Курбатов смотрел вперед, машинально теребя в руке простую, полевую, белую с золотом ромашку…

— Польский народ добро помнит! — закончил свой рассказ Очерет. — Не один раз я в том убеждався. Побратались мы на войни, а боева дружба — найкрипчайша.

— Когда раньше, дома, я думала о Польше, то знала, что это дружественная нам страна. А теперь, — и Екатерина Михайловна на миг представила себе всех людей, с кем встречалась в эти дни, все, что видела здесь, — теперь я сердцем почувствовала, как близки нам польский народ и польская земля. А для меня… — и не договорила.

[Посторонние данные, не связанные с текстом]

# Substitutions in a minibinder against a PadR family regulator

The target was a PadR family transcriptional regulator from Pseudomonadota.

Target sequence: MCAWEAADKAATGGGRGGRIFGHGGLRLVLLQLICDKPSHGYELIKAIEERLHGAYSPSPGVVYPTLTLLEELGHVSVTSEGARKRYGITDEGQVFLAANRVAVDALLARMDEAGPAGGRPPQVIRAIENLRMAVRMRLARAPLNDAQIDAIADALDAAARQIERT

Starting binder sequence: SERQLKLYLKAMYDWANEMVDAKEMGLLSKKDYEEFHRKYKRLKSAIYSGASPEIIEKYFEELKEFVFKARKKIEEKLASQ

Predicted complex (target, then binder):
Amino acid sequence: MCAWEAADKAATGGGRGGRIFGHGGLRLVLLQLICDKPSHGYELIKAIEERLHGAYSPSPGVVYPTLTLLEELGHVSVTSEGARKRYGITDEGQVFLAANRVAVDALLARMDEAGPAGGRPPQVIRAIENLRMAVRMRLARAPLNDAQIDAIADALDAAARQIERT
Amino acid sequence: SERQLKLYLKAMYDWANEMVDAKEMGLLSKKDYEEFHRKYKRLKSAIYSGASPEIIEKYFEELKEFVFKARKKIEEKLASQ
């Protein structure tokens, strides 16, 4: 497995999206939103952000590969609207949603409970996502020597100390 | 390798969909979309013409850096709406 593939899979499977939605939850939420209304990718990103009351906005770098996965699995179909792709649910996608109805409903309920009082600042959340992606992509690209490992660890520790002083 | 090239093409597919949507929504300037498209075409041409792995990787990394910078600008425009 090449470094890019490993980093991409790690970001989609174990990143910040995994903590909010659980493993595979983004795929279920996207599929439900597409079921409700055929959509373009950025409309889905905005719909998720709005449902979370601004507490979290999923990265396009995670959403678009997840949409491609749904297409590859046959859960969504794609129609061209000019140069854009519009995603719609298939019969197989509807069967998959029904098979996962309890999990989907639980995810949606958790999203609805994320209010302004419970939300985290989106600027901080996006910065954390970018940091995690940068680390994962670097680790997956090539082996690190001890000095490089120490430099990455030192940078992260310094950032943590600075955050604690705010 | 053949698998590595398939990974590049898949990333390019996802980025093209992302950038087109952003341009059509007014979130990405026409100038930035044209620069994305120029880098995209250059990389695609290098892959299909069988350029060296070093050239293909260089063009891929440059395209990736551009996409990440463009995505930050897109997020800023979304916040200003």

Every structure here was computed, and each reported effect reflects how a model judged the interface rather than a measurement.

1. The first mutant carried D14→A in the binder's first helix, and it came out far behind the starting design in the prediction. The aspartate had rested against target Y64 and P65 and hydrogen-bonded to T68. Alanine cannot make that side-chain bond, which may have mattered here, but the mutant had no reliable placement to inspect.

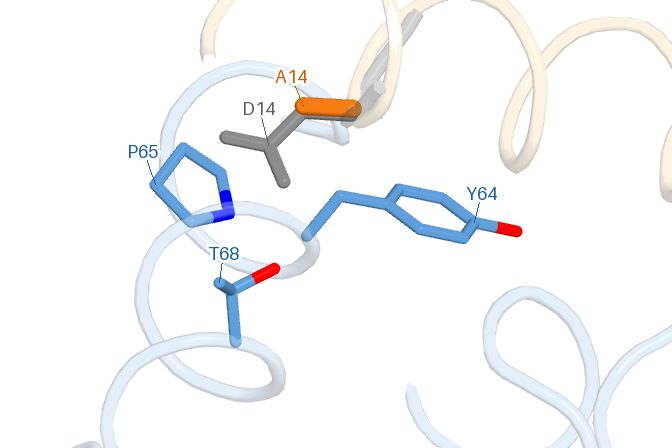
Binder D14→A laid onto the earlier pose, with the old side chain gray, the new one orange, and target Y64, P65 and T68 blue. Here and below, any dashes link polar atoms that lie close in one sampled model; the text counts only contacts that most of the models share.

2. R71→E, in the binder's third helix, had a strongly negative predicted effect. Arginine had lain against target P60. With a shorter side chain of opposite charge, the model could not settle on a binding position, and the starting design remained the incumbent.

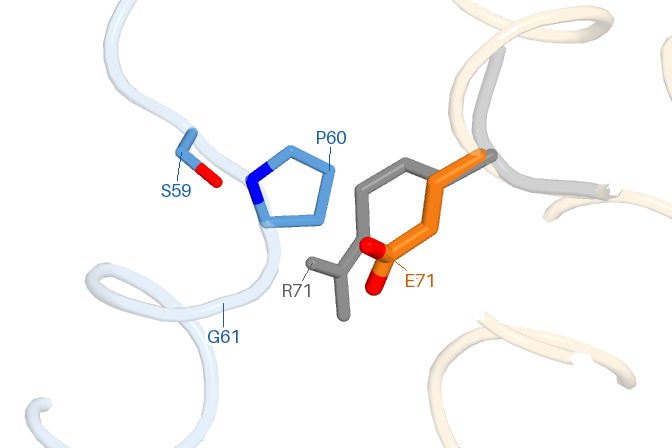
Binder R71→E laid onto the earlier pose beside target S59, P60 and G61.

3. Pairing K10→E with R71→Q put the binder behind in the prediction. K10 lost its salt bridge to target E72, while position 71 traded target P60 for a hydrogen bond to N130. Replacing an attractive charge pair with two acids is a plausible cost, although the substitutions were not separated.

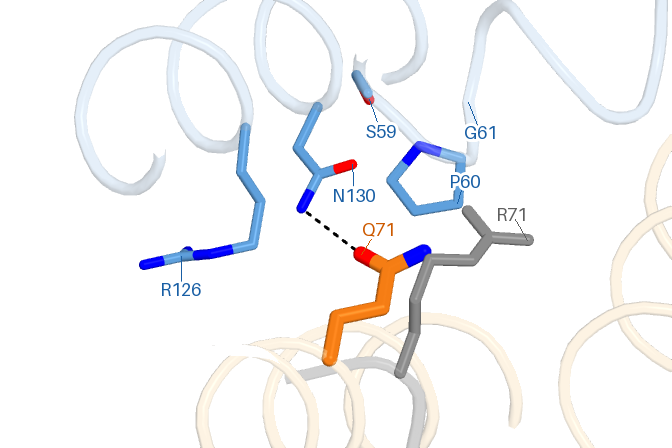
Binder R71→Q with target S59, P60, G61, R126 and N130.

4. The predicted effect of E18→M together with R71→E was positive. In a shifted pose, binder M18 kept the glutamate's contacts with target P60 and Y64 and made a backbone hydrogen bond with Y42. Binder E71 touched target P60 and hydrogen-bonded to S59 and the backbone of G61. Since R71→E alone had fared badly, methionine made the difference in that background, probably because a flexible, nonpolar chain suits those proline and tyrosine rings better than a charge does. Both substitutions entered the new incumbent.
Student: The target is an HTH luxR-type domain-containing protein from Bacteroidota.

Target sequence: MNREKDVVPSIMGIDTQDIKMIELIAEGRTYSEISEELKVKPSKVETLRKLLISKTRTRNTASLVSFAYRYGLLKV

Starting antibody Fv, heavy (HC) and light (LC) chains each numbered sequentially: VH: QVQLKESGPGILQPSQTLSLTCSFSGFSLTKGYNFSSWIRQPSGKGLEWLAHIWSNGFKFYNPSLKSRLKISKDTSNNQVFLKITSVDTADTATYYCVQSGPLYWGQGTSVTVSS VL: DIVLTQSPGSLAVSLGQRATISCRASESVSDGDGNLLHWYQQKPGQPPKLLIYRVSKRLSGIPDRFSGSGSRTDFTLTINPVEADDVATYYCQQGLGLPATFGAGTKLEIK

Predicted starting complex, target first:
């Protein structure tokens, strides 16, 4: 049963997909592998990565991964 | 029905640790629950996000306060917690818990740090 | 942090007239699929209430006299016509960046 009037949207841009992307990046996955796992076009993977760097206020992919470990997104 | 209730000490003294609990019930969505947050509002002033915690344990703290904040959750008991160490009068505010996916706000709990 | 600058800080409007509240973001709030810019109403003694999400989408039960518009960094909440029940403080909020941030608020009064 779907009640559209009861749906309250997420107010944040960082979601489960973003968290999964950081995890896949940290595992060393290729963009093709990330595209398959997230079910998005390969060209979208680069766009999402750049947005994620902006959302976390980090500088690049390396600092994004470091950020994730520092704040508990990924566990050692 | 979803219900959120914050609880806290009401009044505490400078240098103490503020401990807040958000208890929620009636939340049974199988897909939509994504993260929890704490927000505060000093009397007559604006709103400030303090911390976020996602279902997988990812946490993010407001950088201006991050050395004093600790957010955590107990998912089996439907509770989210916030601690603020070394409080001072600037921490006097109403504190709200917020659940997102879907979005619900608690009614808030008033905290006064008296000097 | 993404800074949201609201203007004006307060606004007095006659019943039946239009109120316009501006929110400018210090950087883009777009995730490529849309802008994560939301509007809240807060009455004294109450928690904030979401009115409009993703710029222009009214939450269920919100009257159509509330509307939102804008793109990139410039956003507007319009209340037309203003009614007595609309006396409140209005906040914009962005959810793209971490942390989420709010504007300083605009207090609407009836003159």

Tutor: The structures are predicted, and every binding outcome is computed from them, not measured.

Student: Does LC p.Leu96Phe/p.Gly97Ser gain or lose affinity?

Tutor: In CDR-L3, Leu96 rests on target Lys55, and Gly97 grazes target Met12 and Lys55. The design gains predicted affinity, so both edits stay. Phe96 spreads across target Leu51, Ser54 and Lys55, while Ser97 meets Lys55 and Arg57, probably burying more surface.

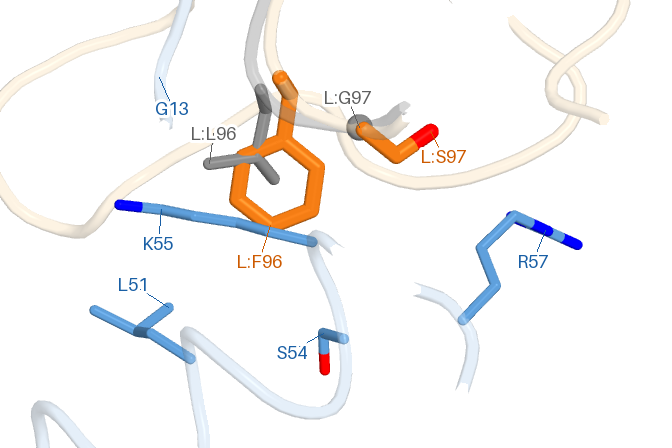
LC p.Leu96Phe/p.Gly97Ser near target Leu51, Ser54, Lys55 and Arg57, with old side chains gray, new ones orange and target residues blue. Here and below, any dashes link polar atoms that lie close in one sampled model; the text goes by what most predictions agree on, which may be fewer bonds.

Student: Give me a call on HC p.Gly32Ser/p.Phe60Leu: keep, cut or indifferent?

Но Петр Очерет и так все понял.

ГЛАВА ЧЕТВЕРТАЯ

1. Пропаганда

Где тишина, о которой он мечтал? Где мирная, спокойная жизнь, что снилась ему в годы странствий? Политика была в газетах, в книгах, в разговорах на улицах, даже в их доме. Политика, от которой он хотел уйти, спрятаться, забыться.

Часами ходил Ян по комнате.

Как просто было на войне! Перед тобой враг — и ты знал, что делать. Кто теперь враг? Русская женщина Екатерина Михайловна? Шахтер Петр Очерет? Отец?

Заметив как-то на себе тревожный недоумевающий взгляд Элеоноры, Ян улыбнулся:

— Помню, в детстве я бегал в сад к старому тополю и рассказывал ему о всех своих горестях и радостях. Тополь сочувственно шумел листвой. А теперь куда побежишь?

— Мне больно, когда я смотрю на тебя. Не знаю, как помочь. Мне так хочется, чтобы ты был спокойным и счастливым.

— Не обращай на меня внимания. Пройдет. Мне хорошо с тобой, и я верю: в нашей жизни еще будет радость. Я так люблю тебя! Твои глаза, волосы, руки, твой голос — И попросил: — Спой еще раз ту песню. Помнишь, нам тогда помешал Юзек?